┌────────
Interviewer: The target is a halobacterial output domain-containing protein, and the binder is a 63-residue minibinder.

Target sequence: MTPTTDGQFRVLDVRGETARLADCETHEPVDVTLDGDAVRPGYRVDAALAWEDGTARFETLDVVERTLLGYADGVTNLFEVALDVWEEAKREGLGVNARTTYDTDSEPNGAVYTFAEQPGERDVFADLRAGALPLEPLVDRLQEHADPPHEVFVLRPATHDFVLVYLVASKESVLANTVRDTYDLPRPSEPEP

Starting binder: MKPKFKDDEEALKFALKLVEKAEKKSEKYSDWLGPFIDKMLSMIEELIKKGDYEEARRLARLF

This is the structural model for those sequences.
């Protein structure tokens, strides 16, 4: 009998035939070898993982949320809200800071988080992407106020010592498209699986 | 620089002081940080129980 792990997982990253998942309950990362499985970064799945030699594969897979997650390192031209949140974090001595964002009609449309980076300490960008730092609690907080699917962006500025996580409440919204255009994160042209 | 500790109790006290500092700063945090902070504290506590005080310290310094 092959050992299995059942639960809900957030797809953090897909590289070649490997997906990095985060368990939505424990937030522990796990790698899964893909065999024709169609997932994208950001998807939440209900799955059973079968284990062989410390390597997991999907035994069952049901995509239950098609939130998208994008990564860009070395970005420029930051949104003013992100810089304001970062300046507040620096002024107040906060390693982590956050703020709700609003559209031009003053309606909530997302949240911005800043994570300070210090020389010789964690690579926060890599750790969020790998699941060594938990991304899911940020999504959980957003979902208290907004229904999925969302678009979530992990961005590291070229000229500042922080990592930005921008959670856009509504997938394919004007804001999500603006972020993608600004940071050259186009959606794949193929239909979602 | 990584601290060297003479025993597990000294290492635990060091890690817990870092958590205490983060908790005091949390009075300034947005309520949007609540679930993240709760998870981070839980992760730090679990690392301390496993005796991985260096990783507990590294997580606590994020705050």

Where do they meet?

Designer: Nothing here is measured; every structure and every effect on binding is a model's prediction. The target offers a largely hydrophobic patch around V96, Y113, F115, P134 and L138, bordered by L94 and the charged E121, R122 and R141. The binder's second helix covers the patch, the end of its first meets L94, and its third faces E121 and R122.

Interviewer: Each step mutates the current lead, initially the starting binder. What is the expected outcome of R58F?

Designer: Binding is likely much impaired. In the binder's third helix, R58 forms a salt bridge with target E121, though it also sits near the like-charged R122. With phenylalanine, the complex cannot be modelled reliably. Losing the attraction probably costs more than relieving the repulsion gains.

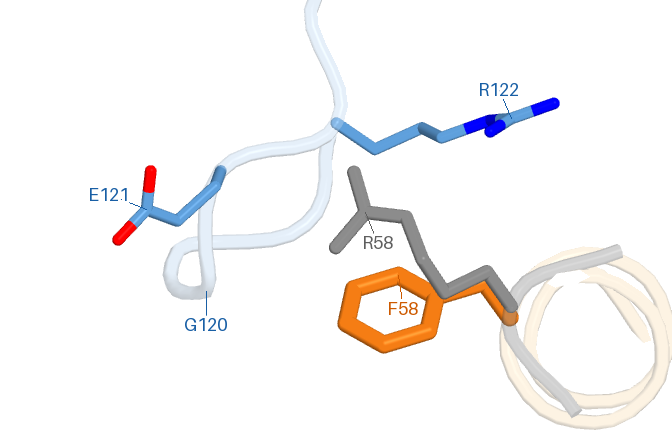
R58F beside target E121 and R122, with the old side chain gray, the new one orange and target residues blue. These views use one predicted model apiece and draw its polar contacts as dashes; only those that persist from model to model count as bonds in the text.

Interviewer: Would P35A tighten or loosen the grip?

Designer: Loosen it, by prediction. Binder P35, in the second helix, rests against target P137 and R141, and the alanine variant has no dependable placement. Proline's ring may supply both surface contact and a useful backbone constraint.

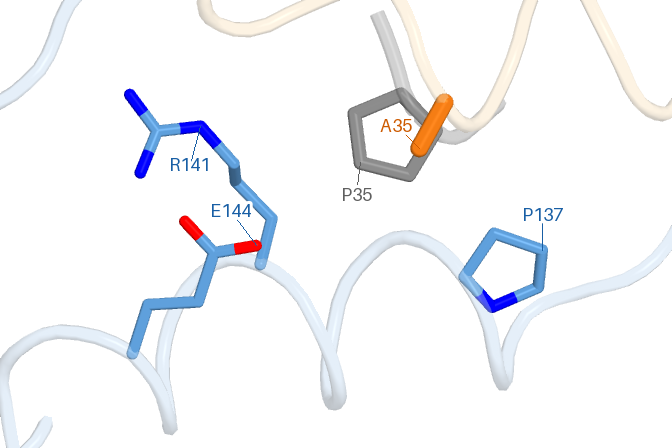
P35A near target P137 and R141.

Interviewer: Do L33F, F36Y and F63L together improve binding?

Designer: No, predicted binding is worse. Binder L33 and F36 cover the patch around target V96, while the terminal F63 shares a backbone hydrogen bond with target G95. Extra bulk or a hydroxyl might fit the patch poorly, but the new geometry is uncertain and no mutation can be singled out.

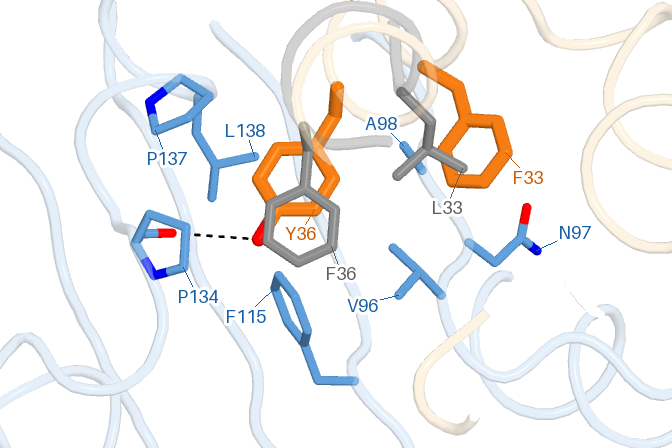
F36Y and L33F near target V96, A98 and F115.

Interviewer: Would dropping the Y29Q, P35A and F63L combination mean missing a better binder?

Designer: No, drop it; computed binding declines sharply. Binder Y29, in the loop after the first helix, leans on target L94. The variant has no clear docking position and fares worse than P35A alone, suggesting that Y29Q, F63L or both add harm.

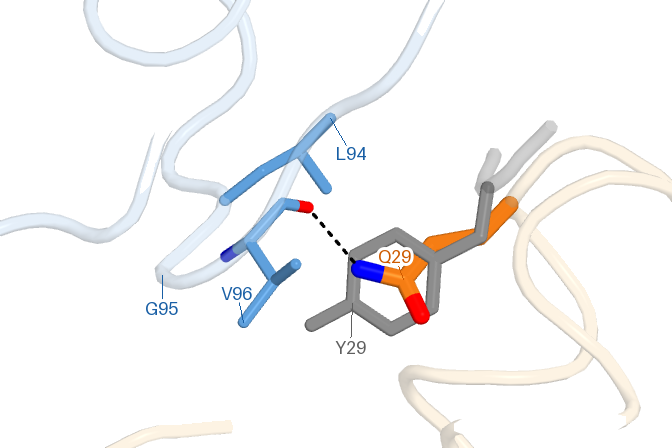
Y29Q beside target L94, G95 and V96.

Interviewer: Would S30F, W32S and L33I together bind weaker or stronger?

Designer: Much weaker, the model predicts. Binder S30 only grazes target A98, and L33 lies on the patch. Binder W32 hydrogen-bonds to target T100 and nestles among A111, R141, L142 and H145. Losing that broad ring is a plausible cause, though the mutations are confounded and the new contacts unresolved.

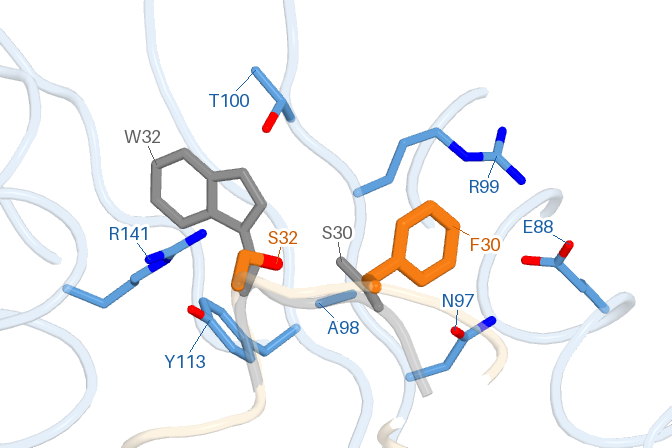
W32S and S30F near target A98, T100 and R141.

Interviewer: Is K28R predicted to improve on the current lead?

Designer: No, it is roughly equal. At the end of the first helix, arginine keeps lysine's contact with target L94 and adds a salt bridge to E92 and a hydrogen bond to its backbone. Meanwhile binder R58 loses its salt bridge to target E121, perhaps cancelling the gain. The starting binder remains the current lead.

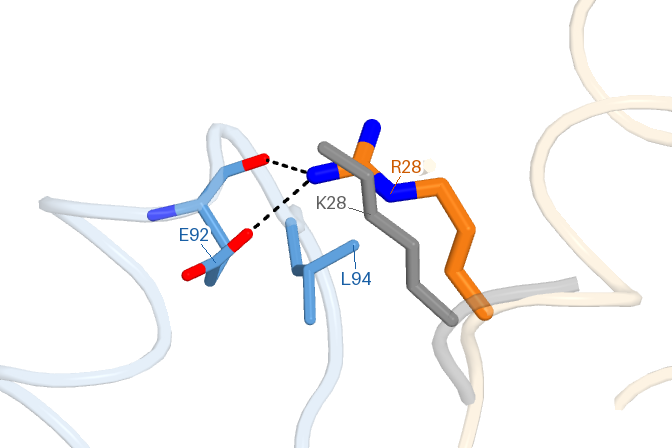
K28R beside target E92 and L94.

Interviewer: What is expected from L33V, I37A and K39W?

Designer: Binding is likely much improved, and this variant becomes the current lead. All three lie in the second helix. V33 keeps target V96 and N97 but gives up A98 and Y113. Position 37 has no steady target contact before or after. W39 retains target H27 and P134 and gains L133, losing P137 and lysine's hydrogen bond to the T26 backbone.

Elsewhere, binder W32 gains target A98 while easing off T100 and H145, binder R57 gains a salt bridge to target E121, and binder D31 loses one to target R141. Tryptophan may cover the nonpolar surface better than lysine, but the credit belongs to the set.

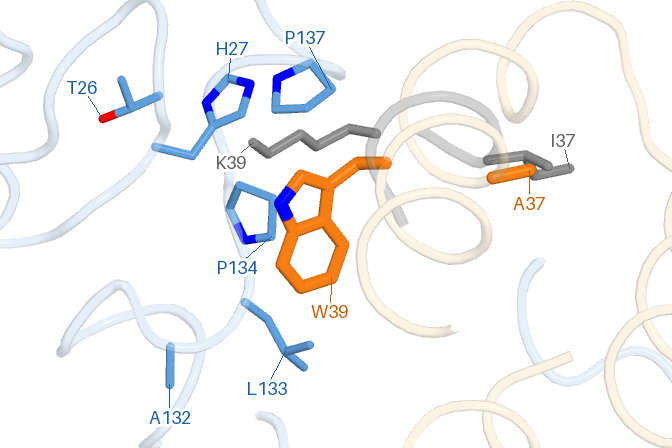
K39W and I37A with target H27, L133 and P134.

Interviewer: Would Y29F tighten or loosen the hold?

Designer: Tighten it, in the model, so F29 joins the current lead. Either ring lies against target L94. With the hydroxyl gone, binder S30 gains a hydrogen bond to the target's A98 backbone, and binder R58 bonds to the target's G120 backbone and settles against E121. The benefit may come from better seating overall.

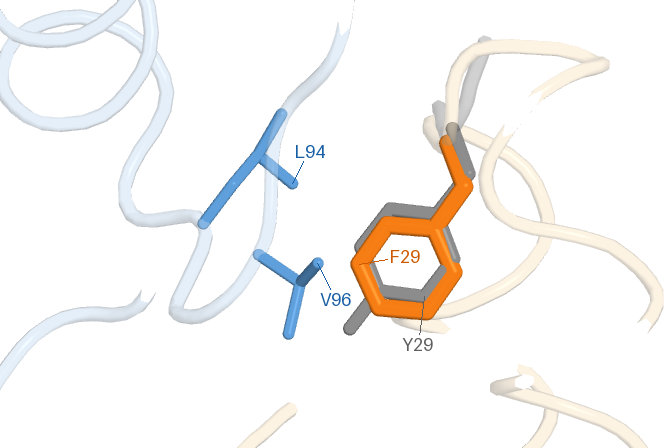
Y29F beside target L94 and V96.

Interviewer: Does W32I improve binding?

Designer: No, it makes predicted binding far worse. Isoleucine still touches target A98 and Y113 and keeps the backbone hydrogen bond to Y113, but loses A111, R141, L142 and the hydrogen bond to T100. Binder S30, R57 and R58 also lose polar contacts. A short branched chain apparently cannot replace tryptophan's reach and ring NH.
└────────
> Task objective:
Drop the pictures and reproduce the rest of the entries above exactly.

> Output below:
Interviewer: The target is a halobacterial output domain-containing protein, and the binder is a 63-residue minibinder.

Target sequence: MTPTTDGQFRVLDVRGETARLADCETHEPVDVTLDGDAVRPGYRVDAALAWEDGTARFETLDVVERTLLGYADGVTNLFEVALDVWEEAKREGLGVNARTTYDTDSEPNGAVYTFAEQPGERDVFADLRAGALPLEPLVDRLQEHADPPHEVFVLRPATHDFVLVYLVASKESVLANTVRDTYDLPRPSEPEP

Starting binder: MKPKFKDDEEALKFALKLVEKAEKKSEKYSDWLGPFIDKMLSMIEELIKKGDYEEARRLARLF

This is the structural model for those sequences.
């Protein structure tokens, strides 16, 4: 009998035939070898993982949320809200800071988080992407106020010592498209699986 | 620089002081940080129980 792990997982990253998942309950990362499985970064799945030699594969897979997650390192031209949140974090001595964002009609449309980076300490960008730092609690907080699917962006500025996580409440919204255009994160042209 | 500790109790006290500092700063945090902070504290506590005080310290310094 092959050992299995059942639960809900957030797809953090897909590289070649490997997906990095985060368990939505424990937030522990796990790698899964893909065999024709169609997932994208950001998807939440209900799955059973079968284990062989410390390597997991999907035994069952049901995509239950098609939130998208994008990564860009070395970005420029930051949104003013992100810089304001970062300046507040620096002024107040906060390693982590956050703020709700609003559209031009003053309606909530997302949240911005800043994570300070210090020389010789964690690579926060890599750790969020790998699941060594938990991304899911940020999504959980957003979902208290907004229904999925969302678009979530992990961005590291070229000229500042922080990592930005921008959670856009509504997938394919004007804001999500603006972020993608600004940071050259186009959606794949193929239909979602 | 990584601290060297003479025993597990000294290492635990060091890690817990870092958590205490983060908790005091949390009075300034947005309520949007609540679930993240709760998870981070839980992760730090679990690392301390496993005796991985260096990783507990590294997580606590994020705050």

Where do they meet?

Designer: Nothing here is measured; every structure and every effect on binding is a model's prediction. The target offers a largely hydrophobic patch around V96, Y113, F115, P134 and L138, bordered by L94 and the charged E121, R122 and R141. The binder's second helix covers the patch, the end of its first meets L94, and its third faces E121 and R122.

Interviewer: Each step mutates the current lead, initially the starting binder. What is the expected outcome of R58F?

Designer: Binding is likely much impaired. In the binder's third helix, R58 forms a salt bridge with target E121, though it also sits near the like-charged R122. With phenylalanine, the complex cannot be modelled reliably. Losing the attraction probably costs more than relieving the repulsion gains.

R58F beside target E121 and R122, with the old side chain gray, the new one orange and target residues blue. These views use one predicted model apiece and draw its polar contacts as dashes; only those that persist from model to model count as bonds in the text.

Interviewer: Would P35A tighten or loosen the grip?

Designer: Loosen it, by prediction. Binder P35, in the second helix, rests against target P137 and R141, and the alanine variant has no dependable placement. Proline's ring may supply both surface contact and a useful backbone constraint.

P35A near target P137 and R141.

Interviewer: Do L33F, F36Y and F63L together improve binding?

Designer: No, predicted binding is worse. Binder L33 and F36 cover the patch around target V96, while the terminal F63 shares a backbone hydrogen bond with target G95. Extra bulk or a hydroxyl might fit the patch poorly, but the new geometry is uncertain and no mutation can be singled out.

F36Y and L33F near target V96, A98 and F115.

Interviewer: Would dropping the Y29Q, P35A and F63L combination mean missing a better binder?

Designer: No, drop it; computed binding declines sharply. Binder Y29, in the loop after the first helix, leans on target L94. The variant has no clear docking position and fares worse than P35A alone, suggesting that Y29Q, F63L or both add harm.

Y29Q beside target L94, G95 and V96.

Interviewer: Would S30F, W32S and L33I together bind weaker or stronger?

Designer: Much weaker, the model predicts. Binder S30 only grazes target A98, and L33 lies on the patch. Binder W32 hydrogen-bonds to target T100 and nestles among A111, R141, L142 and H145. Losing that broad ring is a plausible cause, though the mutations are confounded and the new contacts unresolved.

W32S and S30F near target A98, T100 and R141.

Interviewer: Is K28R predicted to improve on the current lead?

Designer: No, it is roughly equal. At the end of the first helix, arginine keeps lysine's contact with target L94 and adds a salt bridge to E92 and a hydrogen bond to its backbone. Meanwhile binder R58 loses its salt bridge to target E121, perhaps cancelling the gain. The starting binder remains the current lead.

K28R beside target E92 and L94.

Interviewer: What is expected from L33V, I37A and K39W?

Designer: Binding is likely much improved, and this variant becomes the current lead. All three lie in the second helix. V33 keeps target V96 and N97 but gives up A98 and Y113. Position 37 has no steady target contact before or after. W39 retains target H27 and P134 and gains L133, losing P137 and lysine's hydrogen bond to the T26 backbone.

Elsewhere, binder W32 gains target A98 while easing off T100 and H145, binder R57 gains a salt bridge to target E121, and binder D31 loses one to target R141. Tryptophan may cover the nonpolar surface better than lysine, but the credit belongs to the set.

K39W and I37A with target H27, L133 and P134.

Interviewer: Would Y29F tighten or loosen the hold?

Designer: Tighten it, in the model, so F29 joins the current lead. Either ring lies against target L94. With the hydroxyl gone, binder S30 gains a hydrogen bond to the target's A98 backbone, and binder R58 bonds to the target's G120 backbone and settles against E121. The benefit may come from better seating overall.

Y29F beside target L94 and V96.

Interviewer: Does W32I improve binding?

Designer: No, it makes predicted binding far worse. Isoleucine still touches target A98 and Y113 and keeps the backbone hydrogen bond to Y113, but loses A111, R141, L142 and the hydrogen bond to T100. Binder S30, R57 and R58 also lose polar contacts. A short branched chain apparently cannot replace tryptophan's reach and ring NH.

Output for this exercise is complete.